** WHAT YOU WILL DO **
Wherever the word "more" appears in the entries, copy the whole line.
___ EXTRACTED DATA
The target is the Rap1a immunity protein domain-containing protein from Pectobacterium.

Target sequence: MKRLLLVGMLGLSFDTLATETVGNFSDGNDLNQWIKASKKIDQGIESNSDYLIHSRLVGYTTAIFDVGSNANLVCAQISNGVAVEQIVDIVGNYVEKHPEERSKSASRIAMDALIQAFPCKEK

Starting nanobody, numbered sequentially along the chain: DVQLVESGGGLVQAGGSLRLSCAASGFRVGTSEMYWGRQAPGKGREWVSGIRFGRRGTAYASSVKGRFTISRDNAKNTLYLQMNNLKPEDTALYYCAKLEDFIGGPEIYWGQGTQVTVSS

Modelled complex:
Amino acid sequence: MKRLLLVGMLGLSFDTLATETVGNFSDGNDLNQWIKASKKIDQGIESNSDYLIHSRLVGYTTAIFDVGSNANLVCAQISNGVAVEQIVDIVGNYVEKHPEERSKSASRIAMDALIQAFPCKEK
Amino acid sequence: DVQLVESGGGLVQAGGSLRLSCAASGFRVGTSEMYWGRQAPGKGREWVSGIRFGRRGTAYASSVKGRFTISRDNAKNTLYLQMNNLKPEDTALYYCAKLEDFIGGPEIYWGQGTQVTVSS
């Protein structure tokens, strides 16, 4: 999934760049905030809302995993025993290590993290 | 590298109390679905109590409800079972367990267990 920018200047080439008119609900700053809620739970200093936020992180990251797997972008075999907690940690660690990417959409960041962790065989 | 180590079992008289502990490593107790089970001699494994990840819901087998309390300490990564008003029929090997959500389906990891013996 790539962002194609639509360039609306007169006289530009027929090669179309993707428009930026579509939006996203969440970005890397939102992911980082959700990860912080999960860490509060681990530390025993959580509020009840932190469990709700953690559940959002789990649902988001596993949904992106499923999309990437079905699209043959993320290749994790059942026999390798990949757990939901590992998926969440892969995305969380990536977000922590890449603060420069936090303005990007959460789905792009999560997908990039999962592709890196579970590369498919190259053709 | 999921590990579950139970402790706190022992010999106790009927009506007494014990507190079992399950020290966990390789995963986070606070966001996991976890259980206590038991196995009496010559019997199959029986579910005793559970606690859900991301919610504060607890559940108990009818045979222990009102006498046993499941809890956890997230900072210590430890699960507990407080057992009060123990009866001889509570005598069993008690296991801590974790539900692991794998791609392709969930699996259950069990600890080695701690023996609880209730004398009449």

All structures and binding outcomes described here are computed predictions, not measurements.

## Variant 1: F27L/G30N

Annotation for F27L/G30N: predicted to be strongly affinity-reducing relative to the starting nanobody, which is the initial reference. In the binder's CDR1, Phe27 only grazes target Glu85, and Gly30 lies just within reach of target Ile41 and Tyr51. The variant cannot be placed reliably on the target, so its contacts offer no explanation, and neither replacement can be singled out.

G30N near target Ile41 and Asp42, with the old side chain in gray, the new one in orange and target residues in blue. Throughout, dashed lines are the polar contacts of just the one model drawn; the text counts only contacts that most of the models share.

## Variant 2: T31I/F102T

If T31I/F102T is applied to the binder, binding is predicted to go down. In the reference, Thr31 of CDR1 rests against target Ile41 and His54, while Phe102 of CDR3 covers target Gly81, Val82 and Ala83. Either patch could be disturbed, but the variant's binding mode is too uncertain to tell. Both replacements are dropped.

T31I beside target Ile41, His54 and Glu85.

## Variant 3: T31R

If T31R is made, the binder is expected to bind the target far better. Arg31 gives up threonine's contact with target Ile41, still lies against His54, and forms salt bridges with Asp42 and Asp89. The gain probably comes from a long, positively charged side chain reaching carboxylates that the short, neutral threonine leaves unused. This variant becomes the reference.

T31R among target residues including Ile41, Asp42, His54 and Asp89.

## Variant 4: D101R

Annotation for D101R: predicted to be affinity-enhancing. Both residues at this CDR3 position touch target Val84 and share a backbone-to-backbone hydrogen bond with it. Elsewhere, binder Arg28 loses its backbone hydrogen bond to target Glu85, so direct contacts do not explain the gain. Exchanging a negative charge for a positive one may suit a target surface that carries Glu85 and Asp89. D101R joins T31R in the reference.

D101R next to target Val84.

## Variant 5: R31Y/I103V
______
___ EXTRACTED DATA
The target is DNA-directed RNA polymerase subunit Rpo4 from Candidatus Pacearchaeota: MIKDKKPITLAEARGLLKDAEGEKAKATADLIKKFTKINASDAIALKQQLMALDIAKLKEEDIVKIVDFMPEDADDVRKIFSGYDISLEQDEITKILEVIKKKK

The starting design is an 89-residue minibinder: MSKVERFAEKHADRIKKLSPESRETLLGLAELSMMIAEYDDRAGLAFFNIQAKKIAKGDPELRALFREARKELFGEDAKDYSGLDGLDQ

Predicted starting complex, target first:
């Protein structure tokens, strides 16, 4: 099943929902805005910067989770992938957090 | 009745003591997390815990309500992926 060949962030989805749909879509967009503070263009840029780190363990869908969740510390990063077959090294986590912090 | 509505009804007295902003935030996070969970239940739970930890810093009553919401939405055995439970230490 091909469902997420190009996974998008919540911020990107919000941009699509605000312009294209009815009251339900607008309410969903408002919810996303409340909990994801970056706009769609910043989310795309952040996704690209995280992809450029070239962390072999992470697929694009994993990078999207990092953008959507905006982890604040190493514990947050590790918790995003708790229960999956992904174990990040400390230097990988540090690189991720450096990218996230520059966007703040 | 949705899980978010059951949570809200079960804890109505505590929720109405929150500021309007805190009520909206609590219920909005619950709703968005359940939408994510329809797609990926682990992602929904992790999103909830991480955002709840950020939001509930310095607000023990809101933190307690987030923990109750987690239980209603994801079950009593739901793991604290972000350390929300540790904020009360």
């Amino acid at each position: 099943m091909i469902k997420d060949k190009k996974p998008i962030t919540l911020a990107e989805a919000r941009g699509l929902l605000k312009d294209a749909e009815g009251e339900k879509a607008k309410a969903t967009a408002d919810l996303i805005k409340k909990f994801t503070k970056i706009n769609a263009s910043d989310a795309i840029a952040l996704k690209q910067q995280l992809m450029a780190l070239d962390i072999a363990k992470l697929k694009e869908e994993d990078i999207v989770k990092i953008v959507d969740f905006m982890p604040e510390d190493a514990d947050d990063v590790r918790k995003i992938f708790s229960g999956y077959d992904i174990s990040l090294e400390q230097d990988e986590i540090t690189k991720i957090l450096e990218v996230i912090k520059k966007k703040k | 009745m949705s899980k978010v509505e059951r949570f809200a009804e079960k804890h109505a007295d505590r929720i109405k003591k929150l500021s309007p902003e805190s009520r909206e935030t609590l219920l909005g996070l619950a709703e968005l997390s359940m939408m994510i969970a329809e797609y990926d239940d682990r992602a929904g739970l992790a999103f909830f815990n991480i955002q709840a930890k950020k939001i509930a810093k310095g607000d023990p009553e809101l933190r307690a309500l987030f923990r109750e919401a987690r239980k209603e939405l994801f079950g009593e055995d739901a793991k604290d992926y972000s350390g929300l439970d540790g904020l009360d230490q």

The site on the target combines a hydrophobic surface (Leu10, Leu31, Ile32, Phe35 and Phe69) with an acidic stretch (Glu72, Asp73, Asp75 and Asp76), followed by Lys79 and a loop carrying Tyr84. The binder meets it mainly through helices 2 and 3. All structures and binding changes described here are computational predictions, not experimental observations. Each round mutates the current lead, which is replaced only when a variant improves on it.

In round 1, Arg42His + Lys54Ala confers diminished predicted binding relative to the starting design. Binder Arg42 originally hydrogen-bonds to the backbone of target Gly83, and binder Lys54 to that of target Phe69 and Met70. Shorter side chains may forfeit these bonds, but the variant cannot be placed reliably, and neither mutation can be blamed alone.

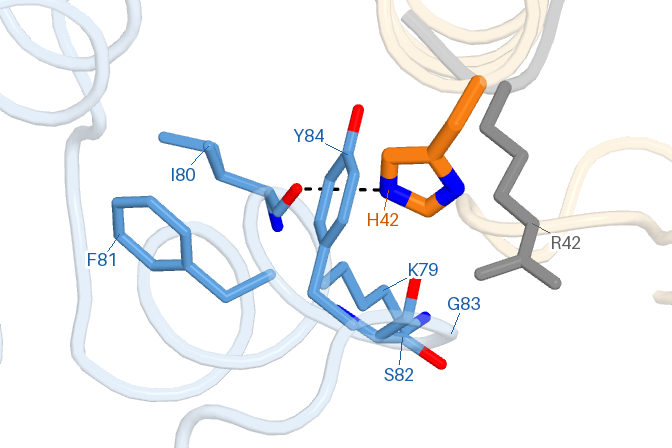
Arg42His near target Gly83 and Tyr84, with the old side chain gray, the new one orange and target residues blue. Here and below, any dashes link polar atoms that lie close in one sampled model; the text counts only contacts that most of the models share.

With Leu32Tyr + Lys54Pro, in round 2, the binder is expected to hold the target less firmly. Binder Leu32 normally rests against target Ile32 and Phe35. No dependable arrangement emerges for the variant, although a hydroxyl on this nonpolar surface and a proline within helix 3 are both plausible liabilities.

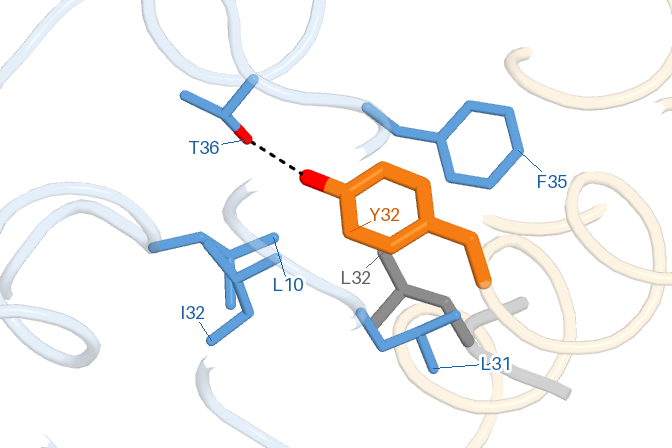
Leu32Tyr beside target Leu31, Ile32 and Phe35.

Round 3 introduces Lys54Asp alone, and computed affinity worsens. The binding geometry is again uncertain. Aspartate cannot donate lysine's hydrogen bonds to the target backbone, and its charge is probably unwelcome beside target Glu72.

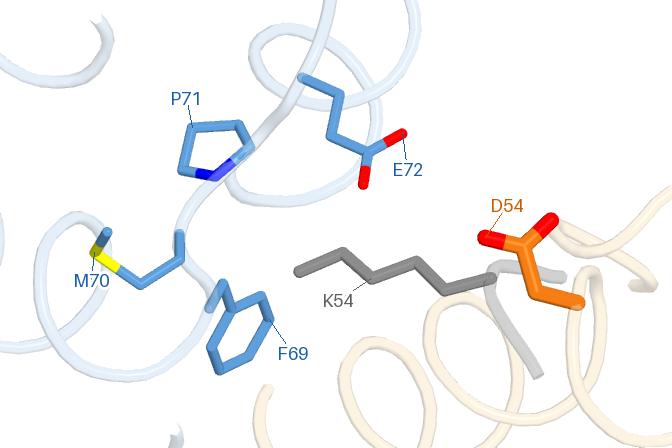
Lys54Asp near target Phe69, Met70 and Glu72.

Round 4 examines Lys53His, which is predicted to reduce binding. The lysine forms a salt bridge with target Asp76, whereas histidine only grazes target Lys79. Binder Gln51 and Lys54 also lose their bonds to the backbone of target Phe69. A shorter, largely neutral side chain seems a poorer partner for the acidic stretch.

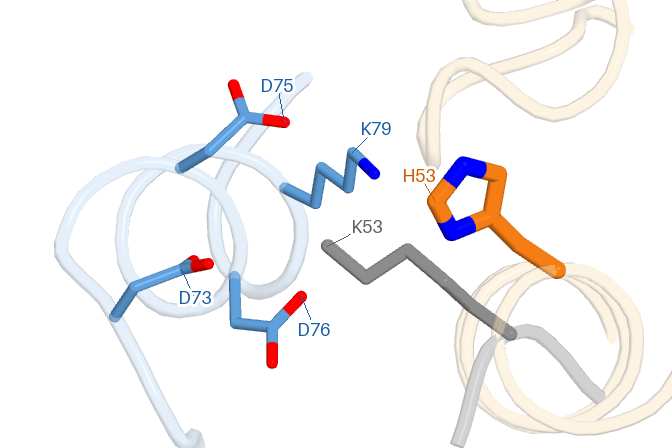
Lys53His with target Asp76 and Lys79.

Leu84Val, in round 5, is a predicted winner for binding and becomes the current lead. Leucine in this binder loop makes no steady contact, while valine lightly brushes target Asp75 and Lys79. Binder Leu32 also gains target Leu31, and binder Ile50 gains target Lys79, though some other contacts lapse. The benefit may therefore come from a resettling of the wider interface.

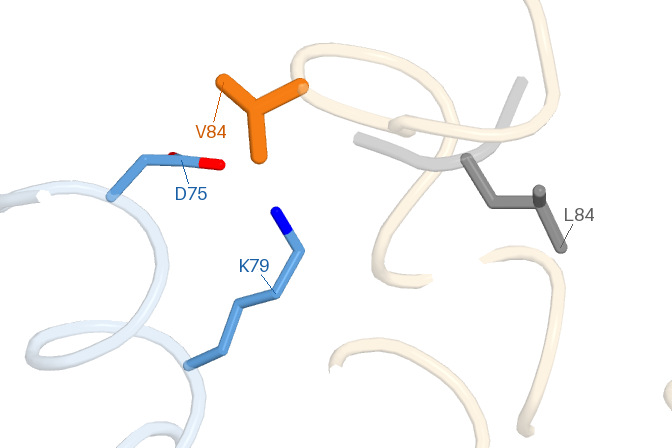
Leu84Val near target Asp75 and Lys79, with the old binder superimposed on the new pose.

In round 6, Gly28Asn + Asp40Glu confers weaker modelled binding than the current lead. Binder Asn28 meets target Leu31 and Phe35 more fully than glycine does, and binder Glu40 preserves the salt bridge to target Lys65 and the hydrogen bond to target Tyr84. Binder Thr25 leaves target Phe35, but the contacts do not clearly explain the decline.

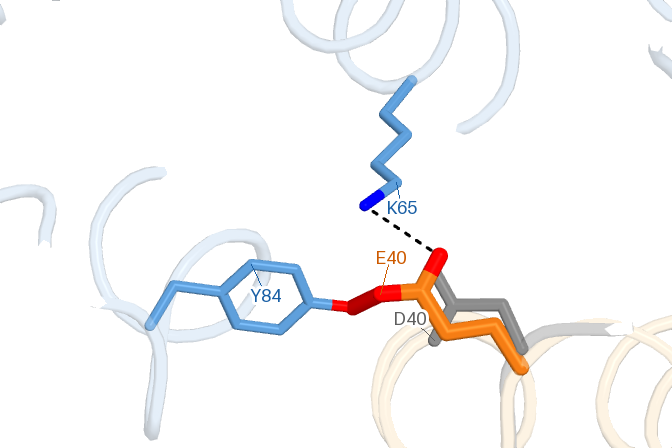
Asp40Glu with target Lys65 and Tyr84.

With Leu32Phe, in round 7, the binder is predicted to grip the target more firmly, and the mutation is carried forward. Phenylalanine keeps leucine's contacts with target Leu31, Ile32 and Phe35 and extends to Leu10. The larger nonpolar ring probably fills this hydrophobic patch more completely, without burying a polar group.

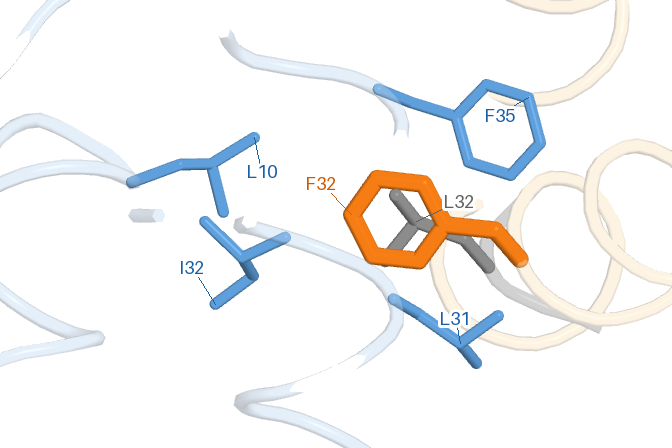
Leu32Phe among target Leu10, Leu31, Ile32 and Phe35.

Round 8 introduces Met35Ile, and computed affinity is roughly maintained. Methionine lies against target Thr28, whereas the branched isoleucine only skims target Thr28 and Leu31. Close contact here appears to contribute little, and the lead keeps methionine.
______
** SOLUTION **
In round 6, Gly28Asn + Asp40Glu confers weaker modelled binding than the current lead. Binder Asn28 meets target Leu31 and Phe35 more fully than glycine does, and binder Glu40 preserves the salt bridge to target Lys65 and the hydrogen bond to target Tyr84. Binder Thr25 leaves target Phe35, but the contacts do not clearly explain the decline.
With Leu32Phe, in round 7, the binder is predicted to grip the target more firmly, and the mutation is carried forward. Phenylalanine keeps leucine's contacts with target Leu31, Ile32 and Phe35 and extends to Leu10. The larger nonpolar ring probably fills this hydrophobic patch more completely, without burying a polar group.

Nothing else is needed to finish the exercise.